Last year I attained my peak. After all that time, I reached one of the highest levels of gymnastics. This meant that I'd earned the right to travel and compete, and even wore an expensive leotard, matching my teammates and was looked up to by the young kids.

Although it wasn't my first year competing, it was the most intense. I knew it might be my last, too; my body had learned the sport, but my heart was growing tired of it. You can only be so committed before your heart gives way, and I'd given up too much of mine at the start. My goal was met and surpassed: I was walking. Screw that, I was flying!

The final and greatest opportunities were to compete in Hawaii, and to compete one last time in a State Championship. I took third all-around in Hawaii, and took first on beam at State. The girl who couldn't walk took first on beam. Pigs can fly and the blind can see and I cannot only walk but also win beam.

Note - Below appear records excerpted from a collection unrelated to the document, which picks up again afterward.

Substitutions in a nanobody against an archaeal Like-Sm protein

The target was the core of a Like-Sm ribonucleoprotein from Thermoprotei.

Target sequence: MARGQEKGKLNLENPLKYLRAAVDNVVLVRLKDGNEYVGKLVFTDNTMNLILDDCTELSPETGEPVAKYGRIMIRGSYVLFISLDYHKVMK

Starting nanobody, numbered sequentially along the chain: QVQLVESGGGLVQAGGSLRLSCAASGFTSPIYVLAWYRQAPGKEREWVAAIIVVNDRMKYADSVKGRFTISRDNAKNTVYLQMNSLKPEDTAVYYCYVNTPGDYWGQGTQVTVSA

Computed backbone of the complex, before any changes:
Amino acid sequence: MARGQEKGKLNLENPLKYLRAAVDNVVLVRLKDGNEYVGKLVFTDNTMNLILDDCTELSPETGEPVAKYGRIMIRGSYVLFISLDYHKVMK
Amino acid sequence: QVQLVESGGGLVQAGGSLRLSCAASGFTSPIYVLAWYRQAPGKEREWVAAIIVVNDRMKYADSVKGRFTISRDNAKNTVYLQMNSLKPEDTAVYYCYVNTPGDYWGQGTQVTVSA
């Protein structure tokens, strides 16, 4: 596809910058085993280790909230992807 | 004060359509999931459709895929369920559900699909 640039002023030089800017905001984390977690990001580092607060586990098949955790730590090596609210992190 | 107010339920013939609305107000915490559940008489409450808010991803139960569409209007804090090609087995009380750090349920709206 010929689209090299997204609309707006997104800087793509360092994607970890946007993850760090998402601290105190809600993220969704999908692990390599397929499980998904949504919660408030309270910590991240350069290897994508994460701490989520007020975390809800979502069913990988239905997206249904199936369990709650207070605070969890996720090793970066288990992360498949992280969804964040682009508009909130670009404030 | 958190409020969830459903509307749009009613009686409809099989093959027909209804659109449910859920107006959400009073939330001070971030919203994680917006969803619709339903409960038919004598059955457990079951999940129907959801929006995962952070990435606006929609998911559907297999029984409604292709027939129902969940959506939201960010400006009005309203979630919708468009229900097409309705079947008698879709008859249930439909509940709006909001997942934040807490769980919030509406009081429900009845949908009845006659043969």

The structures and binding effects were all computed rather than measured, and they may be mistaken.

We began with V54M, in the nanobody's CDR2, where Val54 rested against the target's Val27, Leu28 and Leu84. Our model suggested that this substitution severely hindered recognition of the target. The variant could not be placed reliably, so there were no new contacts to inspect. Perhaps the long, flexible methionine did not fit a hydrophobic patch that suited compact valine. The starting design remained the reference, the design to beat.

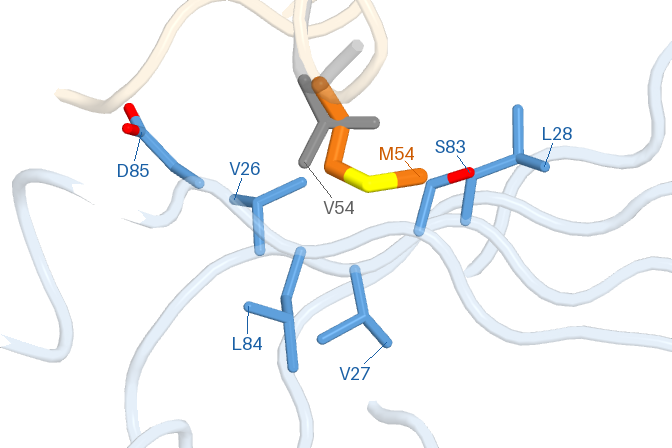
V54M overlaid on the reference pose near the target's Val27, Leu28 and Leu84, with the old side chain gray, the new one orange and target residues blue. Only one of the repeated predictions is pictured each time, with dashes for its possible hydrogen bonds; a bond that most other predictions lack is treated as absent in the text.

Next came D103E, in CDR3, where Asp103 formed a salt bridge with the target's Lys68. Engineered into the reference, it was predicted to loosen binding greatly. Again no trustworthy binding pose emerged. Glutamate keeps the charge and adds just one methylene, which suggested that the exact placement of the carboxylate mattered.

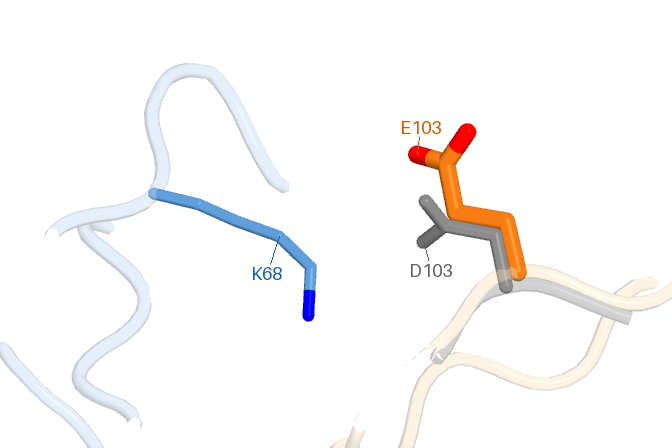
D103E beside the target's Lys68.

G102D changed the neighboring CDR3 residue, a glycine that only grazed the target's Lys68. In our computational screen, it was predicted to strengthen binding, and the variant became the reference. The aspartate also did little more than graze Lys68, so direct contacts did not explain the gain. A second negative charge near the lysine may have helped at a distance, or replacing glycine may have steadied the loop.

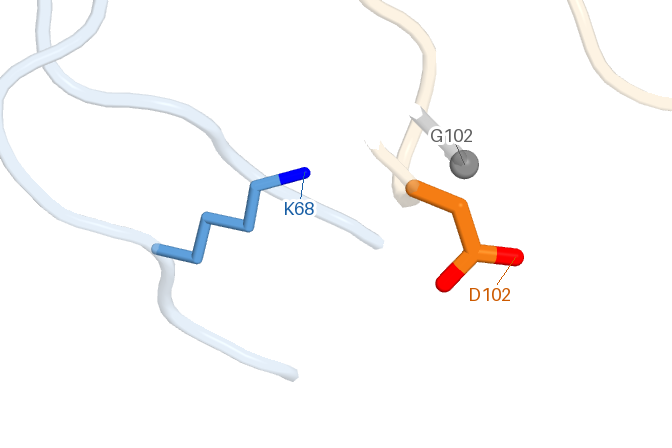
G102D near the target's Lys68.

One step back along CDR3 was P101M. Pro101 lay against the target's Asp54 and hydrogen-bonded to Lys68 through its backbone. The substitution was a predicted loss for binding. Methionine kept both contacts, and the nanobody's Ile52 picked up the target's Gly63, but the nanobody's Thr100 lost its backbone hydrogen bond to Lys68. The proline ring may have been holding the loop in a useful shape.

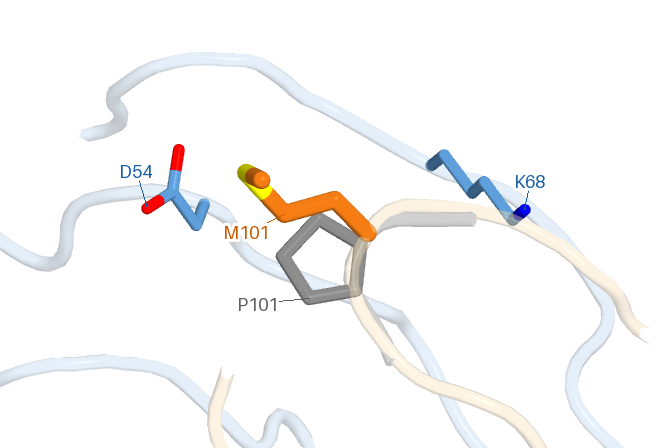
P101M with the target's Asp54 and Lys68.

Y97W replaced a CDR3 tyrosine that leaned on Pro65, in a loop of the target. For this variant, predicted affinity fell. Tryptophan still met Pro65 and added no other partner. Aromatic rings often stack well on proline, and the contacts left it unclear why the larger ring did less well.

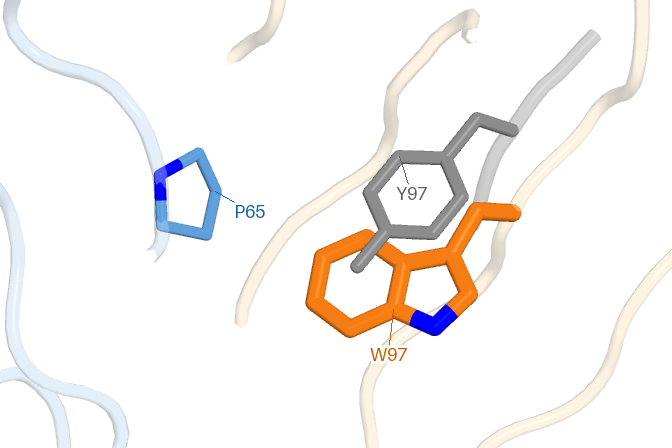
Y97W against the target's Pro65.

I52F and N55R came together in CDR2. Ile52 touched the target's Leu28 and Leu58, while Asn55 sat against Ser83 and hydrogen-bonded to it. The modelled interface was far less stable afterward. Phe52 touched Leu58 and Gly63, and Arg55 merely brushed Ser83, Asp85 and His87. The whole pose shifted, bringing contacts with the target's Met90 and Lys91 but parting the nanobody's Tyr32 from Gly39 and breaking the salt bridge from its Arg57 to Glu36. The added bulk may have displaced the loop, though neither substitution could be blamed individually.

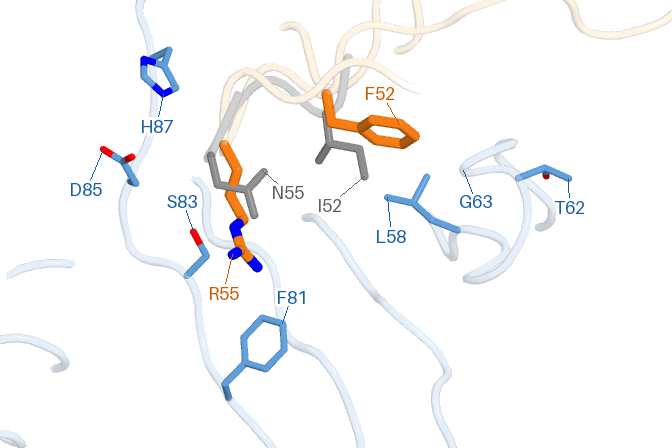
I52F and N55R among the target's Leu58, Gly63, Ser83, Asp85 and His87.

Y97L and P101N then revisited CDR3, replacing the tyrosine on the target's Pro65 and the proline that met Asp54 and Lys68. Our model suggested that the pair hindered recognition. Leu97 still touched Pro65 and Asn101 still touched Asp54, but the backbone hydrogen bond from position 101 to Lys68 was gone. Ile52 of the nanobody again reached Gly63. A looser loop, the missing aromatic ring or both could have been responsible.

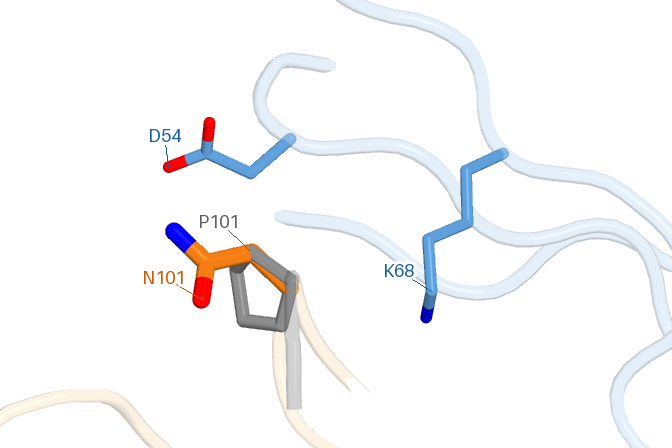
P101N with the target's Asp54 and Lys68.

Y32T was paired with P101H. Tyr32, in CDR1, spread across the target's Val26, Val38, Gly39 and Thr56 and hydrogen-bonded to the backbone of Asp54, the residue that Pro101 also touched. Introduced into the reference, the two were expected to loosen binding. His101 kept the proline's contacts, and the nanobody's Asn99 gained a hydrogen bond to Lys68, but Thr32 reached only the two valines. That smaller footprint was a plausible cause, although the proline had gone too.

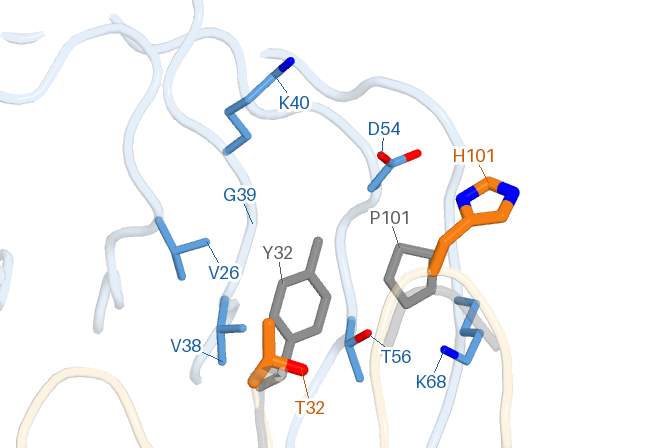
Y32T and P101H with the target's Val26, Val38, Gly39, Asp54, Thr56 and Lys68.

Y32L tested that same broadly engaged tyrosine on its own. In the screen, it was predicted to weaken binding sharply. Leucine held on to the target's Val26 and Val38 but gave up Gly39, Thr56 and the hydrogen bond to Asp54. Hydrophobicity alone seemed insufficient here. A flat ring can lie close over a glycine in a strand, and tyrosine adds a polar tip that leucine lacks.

After a summer of aggravation, I quit. I hardly felt like I'd won anything anymore. I was done flying. They'd given me the ability to leave. I was grateful and amazed, but I was ready to go.

I am sixteen years old. I am partially blind, and I had trouble walking when I was eight. I will never be like everyone else. My left side is weaker than my right, and I walk with a limp even after all of my training. I forget things constantly, and part of me wonders if this is from my stroke. I don't tell most of my friends I had a stroke; they might never look at me the same way again.